The night before, Bo suffered a heart attack, keeping him in the hospital during the January 1, 1970 game. He called the plays from his hospital bed. Michigan lost to USC, 10-3. Some believe they would have won had Bo been with them that day, but battling heart disease was also Bo's fate.

That game Michigan played against Ohio State University was the one, each year, Bo lived for. "Win, and you were in heaven," he wrote in his autobiography. In the "Ten Year War" with Woody Hayes, Bo's first ten seasons at Michigan, Bo came out ahead of Woody, but just barely, with 5 wins, 4 losses and 1 tie.

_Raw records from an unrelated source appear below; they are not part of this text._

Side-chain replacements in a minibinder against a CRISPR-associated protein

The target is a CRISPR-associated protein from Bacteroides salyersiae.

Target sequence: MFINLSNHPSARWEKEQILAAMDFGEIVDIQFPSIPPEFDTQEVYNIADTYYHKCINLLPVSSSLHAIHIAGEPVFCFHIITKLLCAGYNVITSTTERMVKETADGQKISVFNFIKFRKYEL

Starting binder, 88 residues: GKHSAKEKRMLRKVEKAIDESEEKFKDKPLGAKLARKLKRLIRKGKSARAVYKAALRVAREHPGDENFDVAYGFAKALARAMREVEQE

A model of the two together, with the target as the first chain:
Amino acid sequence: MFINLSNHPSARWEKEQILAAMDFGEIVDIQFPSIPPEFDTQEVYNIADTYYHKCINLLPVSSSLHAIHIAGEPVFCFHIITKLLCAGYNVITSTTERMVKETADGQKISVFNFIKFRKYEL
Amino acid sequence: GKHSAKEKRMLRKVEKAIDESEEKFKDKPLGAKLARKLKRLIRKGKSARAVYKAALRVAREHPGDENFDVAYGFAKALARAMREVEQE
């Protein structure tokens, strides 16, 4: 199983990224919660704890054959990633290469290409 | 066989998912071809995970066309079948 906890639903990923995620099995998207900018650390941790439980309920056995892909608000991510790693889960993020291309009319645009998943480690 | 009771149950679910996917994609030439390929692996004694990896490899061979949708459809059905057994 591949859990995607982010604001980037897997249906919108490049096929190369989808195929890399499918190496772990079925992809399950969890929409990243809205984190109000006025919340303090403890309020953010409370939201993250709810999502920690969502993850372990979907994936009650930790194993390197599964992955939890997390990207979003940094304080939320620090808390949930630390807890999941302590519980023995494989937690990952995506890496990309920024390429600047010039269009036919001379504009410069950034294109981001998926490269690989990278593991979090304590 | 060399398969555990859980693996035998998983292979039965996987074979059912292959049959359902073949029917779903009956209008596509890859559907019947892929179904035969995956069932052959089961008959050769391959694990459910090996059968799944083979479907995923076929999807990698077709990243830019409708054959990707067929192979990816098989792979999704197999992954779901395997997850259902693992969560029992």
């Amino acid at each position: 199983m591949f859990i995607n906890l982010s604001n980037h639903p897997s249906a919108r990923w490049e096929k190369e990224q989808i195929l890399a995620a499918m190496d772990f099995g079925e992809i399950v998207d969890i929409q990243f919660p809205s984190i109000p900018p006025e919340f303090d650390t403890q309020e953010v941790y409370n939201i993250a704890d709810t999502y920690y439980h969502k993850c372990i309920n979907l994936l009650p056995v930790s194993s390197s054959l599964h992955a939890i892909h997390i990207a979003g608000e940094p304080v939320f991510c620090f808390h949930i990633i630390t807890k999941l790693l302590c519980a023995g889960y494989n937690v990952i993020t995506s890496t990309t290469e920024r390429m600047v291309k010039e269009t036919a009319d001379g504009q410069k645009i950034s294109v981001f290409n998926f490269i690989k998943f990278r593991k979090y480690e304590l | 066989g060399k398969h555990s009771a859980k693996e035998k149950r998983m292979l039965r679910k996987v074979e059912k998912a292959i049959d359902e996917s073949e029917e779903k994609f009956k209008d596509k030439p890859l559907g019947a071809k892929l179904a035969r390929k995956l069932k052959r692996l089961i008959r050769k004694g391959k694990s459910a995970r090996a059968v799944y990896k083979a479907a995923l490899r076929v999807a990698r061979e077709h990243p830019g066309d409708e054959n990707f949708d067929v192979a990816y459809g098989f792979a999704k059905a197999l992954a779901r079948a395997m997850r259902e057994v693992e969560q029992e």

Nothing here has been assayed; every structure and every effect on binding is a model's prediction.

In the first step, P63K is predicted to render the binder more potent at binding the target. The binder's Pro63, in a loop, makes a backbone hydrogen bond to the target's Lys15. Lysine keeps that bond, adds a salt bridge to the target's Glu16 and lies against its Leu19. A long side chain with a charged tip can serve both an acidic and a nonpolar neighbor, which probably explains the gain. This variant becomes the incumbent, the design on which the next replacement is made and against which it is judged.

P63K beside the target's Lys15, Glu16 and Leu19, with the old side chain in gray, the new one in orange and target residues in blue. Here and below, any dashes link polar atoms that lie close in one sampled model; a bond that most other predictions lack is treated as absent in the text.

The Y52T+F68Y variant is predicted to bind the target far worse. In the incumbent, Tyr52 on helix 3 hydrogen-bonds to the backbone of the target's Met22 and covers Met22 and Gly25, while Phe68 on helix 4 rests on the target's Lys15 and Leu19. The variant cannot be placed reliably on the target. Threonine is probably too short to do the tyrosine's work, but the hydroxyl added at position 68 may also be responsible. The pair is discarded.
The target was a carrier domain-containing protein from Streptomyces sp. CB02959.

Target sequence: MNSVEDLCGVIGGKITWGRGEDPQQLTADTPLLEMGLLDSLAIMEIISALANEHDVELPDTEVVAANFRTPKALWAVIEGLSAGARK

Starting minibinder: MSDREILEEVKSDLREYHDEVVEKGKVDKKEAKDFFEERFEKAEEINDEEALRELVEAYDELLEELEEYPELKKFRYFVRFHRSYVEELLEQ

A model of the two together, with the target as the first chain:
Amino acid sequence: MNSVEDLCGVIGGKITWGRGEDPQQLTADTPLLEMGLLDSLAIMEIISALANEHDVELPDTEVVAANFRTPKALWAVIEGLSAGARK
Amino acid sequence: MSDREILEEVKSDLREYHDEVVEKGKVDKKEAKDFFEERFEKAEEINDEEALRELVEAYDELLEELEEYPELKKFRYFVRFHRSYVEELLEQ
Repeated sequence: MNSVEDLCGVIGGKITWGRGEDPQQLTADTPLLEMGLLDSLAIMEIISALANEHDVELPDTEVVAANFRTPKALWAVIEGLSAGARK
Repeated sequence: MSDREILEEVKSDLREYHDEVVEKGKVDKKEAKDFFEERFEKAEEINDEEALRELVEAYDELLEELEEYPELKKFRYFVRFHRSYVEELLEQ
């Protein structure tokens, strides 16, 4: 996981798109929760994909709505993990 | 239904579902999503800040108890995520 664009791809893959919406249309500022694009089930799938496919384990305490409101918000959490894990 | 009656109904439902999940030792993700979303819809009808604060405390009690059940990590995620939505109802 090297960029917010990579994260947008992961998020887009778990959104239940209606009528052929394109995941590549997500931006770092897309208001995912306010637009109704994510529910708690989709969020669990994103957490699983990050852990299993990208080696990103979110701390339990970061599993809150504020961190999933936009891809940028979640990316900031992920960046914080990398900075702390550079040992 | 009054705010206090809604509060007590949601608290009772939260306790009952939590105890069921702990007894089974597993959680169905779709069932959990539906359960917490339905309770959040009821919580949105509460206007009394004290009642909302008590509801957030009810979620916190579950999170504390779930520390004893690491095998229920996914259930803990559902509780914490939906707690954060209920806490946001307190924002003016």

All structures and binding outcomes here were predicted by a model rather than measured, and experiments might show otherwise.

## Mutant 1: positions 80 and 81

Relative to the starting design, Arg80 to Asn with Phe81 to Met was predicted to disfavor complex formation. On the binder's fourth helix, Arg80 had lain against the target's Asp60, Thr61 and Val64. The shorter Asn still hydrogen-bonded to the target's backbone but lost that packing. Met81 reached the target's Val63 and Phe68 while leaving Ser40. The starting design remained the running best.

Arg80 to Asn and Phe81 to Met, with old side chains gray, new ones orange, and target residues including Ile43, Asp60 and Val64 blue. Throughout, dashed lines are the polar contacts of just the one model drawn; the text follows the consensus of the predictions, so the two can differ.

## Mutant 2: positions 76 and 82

Bo credited Hayes with putting that fire in his belly. "His temper was, at times, inexcusable," Bo wrote. "But he shaped me and everything I do with a stamp of passion and strength."

Bo went on to become the winningest coach in Michigan's history. When he retired after the 1989 season, he said in his gravelly yet soulful voice, "Who could ask for a greater career than I've had? It's not that I've done everything in football, but I've coached at Michigan."

Epilogue

Bo Schembechler died on Friday, November 17, 2006. His death came a day before the second-ranked Wolverines were to play the top-ranked Ohio State Buckeyes in Columbus.

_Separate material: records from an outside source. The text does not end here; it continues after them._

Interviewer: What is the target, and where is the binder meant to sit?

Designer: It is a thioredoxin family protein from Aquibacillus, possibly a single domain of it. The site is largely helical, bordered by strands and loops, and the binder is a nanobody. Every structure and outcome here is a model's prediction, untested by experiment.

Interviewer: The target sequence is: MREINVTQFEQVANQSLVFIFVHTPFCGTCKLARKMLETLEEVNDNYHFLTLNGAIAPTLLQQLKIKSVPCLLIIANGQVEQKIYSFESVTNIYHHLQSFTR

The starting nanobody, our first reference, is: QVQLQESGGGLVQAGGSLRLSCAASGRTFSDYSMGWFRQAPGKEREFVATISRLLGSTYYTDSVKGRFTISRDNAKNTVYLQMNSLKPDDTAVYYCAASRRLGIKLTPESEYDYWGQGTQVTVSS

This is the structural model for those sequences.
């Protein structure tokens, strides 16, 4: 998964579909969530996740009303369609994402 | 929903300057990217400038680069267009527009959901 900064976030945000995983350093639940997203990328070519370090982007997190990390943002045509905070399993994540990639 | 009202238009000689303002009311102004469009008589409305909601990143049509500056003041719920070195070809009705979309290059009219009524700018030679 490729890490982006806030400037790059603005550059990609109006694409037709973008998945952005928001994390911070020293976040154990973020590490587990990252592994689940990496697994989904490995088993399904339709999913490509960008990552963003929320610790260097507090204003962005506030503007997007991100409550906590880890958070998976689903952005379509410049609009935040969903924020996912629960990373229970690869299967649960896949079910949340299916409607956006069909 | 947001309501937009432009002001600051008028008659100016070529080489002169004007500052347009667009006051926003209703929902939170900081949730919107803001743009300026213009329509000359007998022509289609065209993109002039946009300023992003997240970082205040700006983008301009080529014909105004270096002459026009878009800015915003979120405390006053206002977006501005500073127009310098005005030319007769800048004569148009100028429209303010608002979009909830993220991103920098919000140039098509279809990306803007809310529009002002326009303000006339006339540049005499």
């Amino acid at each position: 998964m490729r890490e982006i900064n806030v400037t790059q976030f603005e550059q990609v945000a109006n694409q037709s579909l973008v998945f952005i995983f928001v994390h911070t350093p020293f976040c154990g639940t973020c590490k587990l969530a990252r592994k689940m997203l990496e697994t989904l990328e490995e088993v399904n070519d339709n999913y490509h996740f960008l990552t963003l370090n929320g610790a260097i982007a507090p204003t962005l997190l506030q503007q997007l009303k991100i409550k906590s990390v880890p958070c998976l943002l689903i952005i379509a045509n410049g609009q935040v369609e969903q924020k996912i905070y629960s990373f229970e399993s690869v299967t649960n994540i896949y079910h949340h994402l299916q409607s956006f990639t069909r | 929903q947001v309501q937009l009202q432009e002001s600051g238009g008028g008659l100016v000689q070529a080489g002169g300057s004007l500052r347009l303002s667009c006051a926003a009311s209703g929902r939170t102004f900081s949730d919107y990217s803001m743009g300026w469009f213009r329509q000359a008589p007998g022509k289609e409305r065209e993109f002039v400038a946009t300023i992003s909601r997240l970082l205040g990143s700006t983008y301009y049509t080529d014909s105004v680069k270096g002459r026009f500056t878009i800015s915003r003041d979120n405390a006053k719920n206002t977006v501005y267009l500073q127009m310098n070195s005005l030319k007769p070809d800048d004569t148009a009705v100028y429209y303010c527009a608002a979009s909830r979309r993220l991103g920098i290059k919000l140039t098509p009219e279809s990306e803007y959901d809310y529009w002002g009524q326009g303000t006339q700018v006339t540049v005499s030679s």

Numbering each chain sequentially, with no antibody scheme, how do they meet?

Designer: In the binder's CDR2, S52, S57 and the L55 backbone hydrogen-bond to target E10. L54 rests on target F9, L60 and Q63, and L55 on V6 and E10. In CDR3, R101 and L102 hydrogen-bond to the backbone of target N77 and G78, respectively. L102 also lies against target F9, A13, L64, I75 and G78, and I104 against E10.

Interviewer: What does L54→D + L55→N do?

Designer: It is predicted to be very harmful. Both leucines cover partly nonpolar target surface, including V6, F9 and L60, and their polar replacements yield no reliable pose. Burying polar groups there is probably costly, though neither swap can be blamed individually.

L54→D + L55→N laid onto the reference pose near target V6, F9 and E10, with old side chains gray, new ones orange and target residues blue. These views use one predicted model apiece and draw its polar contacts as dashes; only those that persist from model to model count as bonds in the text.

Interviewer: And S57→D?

When Bo became Michigan's head coach in 1969, "its glory years under Fielding Yost and Fritz Crisler were long gone," wrote the New York Times, "the 100,000-seat Michigan Stadium had seldom been filled in recent seasons, and the Michigan band was finding fewer occasions to hail the maize and blue with the marching band song 'The Victors.'" Then came Bo, and a new day at Michigan.

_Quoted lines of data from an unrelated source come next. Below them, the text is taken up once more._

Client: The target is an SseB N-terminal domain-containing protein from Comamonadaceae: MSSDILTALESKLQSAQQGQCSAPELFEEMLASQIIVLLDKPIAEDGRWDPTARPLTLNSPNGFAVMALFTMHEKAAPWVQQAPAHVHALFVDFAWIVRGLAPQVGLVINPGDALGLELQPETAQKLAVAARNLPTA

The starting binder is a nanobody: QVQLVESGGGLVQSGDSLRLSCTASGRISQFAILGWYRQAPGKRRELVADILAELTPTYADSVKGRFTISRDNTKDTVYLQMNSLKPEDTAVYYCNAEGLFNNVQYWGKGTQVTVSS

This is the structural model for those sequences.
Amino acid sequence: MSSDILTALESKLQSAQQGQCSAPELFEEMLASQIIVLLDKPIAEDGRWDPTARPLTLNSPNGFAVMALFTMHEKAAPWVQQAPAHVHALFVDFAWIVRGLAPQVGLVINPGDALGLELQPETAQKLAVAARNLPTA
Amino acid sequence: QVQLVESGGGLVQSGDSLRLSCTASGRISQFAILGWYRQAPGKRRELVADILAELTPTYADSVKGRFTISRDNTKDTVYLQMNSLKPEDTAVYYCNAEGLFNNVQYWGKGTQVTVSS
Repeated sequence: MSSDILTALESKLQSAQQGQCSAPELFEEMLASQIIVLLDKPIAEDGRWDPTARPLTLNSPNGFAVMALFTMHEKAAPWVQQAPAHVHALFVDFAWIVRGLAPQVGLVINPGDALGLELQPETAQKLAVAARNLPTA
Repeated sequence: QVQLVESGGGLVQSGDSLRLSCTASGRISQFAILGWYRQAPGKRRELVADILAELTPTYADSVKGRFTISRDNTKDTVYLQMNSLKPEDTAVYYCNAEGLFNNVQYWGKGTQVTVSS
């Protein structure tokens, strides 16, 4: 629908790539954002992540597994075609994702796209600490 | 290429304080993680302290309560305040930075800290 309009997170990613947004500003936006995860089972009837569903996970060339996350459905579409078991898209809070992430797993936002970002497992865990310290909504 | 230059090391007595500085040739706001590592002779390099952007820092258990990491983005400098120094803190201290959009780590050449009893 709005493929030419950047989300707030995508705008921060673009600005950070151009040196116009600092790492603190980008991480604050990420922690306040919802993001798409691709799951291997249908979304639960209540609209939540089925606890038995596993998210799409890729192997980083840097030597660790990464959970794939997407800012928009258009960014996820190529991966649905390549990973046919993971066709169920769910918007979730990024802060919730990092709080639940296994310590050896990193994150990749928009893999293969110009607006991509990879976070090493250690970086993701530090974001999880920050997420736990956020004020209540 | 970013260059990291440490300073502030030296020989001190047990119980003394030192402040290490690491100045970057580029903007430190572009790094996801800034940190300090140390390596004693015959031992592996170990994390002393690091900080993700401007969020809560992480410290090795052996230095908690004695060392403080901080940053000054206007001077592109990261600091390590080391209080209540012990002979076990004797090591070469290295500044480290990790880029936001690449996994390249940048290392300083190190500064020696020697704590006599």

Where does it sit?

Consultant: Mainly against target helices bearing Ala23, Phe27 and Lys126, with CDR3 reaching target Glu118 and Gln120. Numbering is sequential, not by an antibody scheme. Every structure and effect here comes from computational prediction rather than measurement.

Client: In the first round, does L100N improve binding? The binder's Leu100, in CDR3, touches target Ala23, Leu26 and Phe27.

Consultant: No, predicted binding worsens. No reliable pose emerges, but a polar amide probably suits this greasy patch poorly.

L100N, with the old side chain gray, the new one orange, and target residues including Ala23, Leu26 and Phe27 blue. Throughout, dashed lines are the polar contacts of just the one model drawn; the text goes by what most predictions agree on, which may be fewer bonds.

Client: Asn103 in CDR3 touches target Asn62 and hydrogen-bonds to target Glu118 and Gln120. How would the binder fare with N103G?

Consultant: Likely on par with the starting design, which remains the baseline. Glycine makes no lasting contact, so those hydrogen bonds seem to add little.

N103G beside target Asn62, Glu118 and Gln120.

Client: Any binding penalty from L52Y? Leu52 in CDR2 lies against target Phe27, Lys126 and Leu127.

In his first season, in the game Bo soon came to live for, Michigan beat top-ranked and undefeated Ohio State, 24-12. Michigan felt victorious, and the stadium (and more importantly, the hearts and souls of Michigan students, fans and alumni) began to fill with pride.

Bo coached at Michigan for 21 seasons, and took his team to 17 bowl games, including 10 Rose Bowls. His 194-48-5 record at Michigan earned him the title of the winningest coach in Michigan's history.

"Bo had an unmistakable twinkle in his eye, and I will miss that spirit and so much more," President Mary Sue Coleman said soon after his passing. "I am grateful for this remarkable man and all his contributions that made Michigan Michigan."